▶ _PROMPT_
Some of the lines below need repeating. Reproduce exactly those between the lines holding "Numbering is sequential" and "Problem: What happens", inclusive.

[Records from a data source]

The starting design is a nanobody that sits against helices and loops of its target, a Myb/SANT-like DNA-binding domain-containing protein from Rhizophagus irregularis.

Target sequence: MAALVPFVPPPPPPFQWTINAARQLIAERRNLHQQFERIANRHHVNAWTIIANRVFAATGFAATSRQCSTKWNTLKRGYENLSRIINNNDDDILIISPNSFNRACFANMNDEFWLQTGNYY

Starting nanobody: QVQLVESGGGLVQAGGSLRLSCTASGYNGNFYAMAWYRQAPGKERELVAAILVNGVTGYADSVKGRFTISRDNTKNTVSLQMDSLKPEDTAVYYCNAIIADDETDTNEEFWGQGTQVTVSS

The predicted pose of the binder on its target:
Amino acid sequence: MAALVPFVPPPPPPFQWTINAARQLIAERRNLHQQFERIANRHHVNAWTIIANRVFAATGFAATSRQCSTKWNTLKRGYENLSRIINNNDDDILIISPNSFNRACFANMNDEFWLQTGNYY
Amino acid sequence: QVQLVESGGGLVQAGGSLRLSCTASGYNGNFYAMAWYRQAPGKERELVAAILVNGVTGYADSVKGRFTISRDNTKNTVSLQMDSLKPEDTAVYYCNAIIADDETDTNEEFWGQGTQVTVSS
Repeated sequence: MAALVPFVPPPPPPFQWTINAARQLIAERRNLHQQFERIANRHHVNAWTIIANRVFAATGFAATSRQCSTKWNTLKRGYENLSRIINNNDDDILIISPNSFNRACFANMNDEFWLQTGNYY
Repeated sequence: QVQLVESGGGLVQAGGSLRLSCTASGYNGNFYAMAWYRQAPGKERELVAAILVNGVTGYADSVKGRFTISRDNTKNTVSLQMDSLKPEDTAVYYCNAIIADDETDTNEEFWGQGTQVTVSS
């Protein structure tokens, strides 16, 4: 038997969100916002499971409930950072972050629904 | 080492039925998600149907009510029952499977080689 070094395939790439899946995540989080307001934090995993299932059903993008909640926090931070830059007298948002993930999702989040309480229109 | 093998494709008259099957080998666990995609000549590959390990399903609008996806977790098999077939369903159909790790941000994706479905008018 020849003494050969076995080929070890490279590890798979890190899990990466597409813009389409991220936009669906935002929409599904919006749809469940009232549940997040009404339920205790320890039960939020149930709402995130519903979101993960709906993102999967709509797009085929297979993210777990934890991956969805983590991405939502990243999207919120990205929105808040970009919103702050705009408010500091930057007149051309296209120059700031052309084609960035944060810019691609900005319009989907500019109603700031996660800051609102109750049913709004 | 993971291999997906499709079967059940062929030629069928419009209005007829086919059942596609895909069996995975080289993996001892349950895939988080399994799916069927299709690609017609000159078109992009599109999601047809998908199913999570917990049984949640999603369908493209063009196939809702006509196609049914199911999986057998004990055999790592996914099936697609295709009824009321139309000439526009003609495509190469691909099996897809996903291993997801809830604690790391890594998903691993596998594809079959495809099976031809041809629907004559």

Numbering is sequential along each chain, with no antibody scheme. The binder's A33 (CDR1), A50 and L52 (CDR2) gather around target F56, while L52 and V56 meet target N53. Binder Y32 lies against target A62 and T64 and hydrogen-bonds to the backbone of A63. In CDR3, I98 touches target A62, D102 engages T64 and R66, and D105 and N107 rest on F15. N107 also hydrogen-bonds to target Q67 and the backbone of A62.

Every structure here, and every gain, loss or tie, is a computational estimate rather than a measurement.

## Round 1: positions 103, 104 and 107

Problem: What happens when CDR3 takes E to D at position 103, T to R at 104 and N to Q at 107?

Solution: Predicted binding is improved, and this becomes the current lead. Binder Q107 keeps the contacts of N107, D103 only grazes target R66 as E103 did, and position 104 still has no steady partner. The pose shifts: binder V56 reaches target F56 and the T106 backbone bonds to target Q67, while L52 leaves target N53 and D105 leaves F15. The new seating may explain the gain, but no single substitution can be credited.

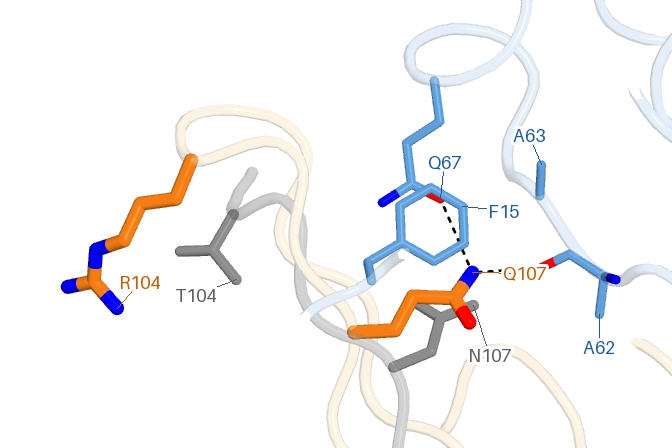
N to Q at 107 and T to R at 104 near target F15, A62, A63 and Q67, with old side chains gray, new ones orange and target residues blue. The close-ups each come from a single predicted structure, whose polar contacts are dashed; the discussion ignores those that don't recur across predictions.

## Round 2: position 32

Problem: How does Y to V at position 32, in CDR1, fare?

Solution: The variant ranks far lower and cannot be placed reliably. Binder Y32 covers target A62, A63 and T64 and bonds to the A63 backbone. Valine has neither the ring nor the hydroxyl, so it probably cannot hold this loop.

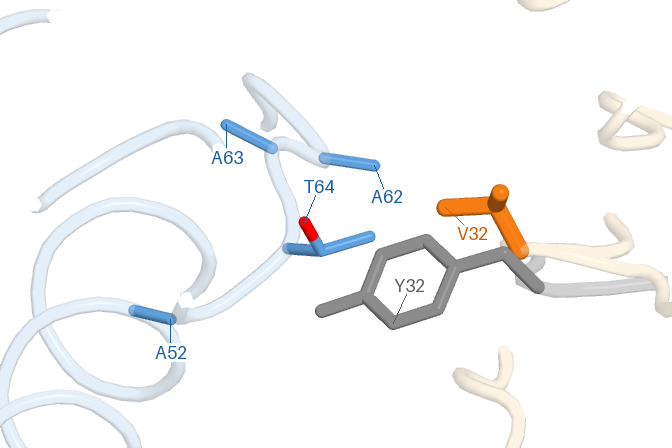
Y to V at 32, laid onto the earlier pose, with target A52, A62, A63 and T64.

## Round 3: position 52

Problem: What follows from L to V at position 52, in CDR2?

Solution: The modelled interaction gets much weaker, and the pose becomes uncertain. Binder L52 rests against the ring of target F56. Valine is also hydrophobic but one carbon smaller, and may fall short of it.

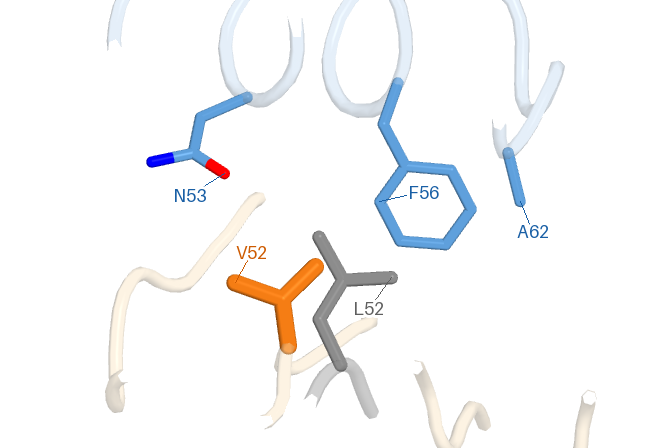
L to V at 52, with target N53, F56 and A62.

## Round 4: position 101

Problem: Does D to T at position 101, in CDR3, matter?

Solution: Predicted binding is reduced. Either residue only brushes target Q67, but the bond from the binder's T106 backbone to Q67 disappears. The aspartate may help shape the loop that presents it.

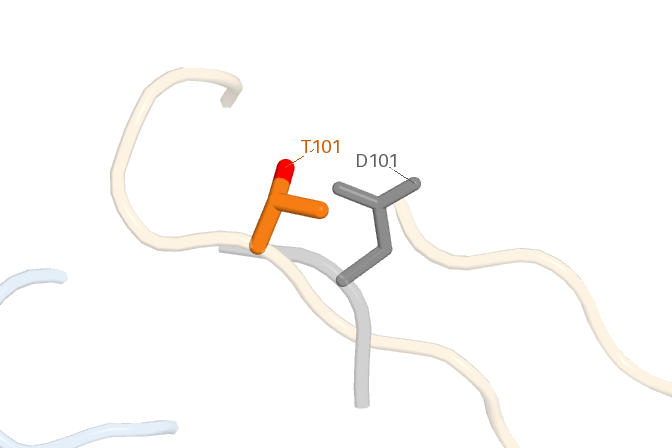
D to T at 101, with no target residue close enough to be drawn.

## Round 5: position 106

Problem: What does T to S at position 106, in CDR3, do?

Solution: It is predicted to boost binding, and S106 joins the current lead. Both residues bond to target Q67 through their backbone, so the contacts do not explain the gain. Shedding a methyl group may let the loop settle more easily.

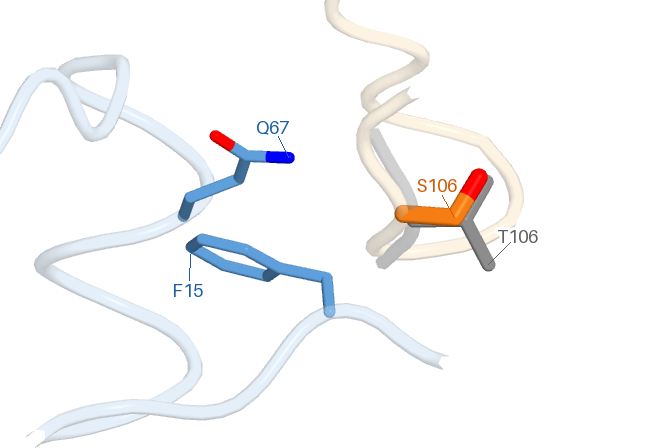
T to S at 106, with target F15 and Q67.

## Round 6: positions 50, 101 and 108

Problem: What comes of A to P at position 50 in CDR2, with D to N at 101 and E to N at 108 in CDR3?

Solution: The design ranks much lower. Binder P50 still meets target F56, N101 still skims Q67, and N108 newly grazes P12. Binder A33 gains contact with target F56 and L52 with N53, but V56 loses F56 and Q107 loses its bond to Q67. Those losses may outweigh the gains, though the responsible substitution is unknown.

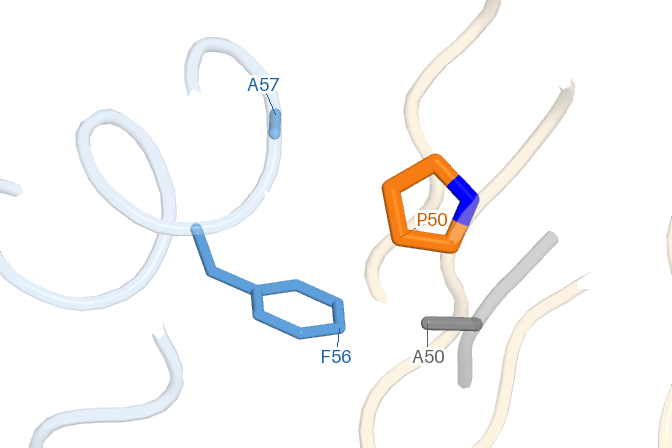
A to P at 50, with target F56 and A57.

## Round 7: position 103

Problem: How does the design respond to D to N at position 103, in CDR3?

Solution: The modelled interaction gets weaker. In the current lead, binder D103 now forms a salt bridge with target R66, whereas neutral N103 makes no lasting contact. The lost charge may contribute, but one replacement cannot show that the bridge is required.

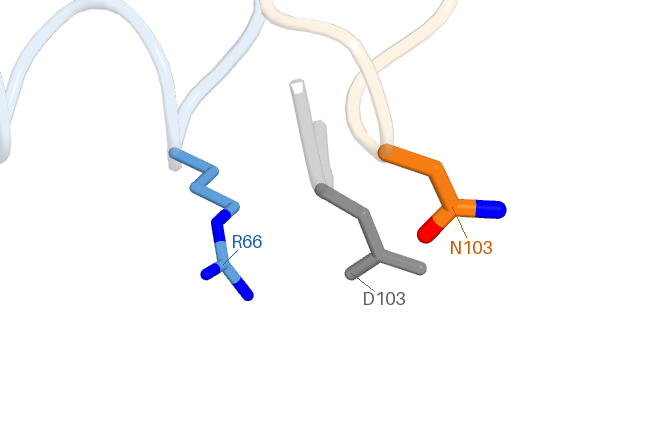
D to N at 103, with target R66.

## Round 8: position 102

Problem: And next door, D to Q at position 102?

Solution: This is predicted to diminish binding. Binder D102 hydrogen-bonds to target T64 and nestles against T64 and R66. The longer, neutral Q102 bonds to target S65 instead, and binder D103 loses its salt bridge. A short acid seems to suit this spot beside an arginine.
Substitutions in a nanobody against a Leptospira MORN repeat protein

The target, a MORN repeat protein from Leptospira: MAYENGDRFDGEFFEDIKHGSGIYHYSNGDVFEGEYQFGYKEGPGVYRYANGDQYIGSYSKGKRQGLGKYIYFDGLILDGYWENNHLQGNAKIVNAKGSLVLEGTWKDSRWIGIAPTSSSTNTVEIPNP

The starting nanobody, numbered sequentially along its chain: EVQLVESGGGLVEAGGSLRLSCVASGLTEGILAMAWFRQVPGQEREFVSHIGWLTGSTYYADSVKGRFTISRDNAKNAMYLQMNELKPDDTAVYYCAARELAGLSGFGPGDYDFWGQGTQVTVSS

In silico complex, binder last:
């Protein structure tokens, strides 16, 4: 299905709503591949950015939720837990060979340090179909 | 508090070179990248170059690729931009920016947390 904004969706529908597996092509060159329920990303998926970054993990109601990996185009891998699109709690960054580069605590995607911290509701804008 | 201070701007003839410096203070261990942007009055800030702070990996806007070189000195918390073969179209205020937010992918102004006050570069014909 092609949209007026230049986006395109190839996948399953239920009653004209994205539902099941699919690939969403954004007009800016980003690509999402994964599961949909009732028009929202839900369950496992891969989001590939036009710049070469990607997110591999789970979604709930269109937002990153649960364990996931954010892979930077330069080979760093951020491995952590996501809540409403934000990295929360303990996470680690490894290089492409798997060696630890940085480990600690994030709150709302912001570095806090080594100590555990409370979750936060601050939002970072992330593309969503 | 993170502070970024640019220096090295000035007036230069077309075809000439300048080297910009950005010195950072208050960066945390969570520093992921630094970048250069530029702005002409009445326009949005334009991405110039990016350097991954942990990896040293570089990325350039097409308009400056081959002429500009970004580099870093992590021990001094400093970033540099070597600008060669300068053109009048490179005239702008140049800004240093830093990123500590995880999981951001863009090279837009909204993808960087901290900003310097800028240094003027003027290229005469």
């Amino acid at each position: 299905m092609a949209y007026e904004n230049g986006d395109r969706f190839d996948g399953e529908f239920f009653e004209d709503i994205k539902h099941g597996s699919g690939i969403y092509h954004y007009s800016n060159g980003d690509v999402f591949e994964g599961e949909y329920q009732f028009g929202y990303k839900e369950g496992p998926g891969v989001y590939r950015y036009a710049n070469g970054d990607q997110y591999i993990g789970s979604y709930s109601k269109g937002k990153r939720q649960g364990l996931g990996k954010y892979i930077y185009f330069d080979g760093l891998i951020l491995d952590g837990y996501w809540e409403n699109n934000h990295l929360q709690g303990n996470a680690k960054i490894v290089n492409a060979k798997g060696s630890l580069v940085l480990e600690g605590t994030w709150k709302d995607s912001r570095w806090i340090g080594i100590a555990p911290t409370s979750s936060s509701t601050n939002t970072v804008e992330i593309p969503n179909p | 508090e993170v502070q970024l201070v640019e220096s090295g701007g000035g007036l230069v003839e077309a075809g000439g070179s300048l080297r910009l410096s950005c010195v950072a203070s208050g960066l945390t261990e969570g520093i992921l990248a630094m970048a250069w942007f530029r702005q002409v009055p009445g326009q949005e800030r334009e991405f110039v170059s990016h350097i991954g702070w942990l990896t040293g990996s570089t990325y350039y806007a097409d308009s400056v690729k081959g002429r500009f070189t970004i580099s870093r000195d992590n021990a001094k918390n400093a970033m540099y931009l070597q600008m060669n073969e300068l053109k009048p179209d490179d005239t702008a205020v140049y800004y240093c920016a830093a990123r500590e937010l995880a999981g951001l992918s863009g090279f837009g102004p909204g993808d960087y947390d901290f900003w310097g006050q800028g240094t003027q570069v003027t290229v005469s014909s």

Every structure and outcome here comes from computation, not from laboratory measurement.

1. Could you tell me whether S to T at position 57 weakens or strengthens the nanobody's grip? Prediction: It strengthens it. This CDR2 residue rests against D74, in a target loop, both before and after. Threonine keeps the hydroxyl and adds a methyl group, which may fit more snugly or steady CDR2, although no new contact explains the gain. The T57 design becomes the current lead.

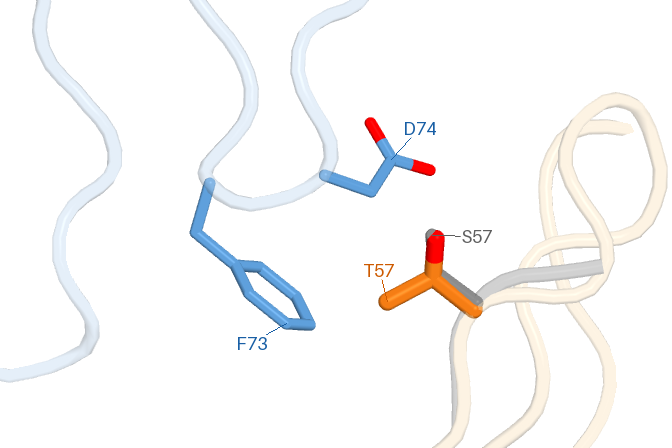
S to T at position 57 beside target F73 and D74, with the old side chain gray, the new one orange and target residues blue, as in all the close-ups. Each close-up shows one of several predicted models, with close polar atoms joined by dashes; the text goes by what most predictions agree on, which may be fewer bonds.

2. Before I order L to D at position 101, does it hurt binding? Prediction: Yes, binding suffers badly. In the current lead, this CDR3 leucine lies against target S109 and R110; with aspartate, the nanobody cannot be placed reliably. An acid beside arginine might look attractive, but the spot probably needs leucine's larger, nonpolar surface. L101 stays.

▶ _ANSWER TO THIS EXERCISE_
Numbering is sequential along each chain, with no antibody scheme. The binder's A33 (CDR1), A50 and L52 (CDR2) gather around target F56, while L52 and V56 meet target N53. Binder Y32 lies against target A62 and T64 and hydrogen-bonds to the backbone of A63. In CDR3, I98 touches target A62, D102 engages T64 and R66, and D105 and N107 rest on F15. N107 also hydrogen-bonds to target Q67 and the backbone of A62.

Every structure here, and every gain, loss or tie, is a computational estimate rather than a measurement.

## Round 1: positions 103, 104 and 107

Problem: What happens when CDR3 takes E to D at position 103, T to R at 104 and N to Q at 107?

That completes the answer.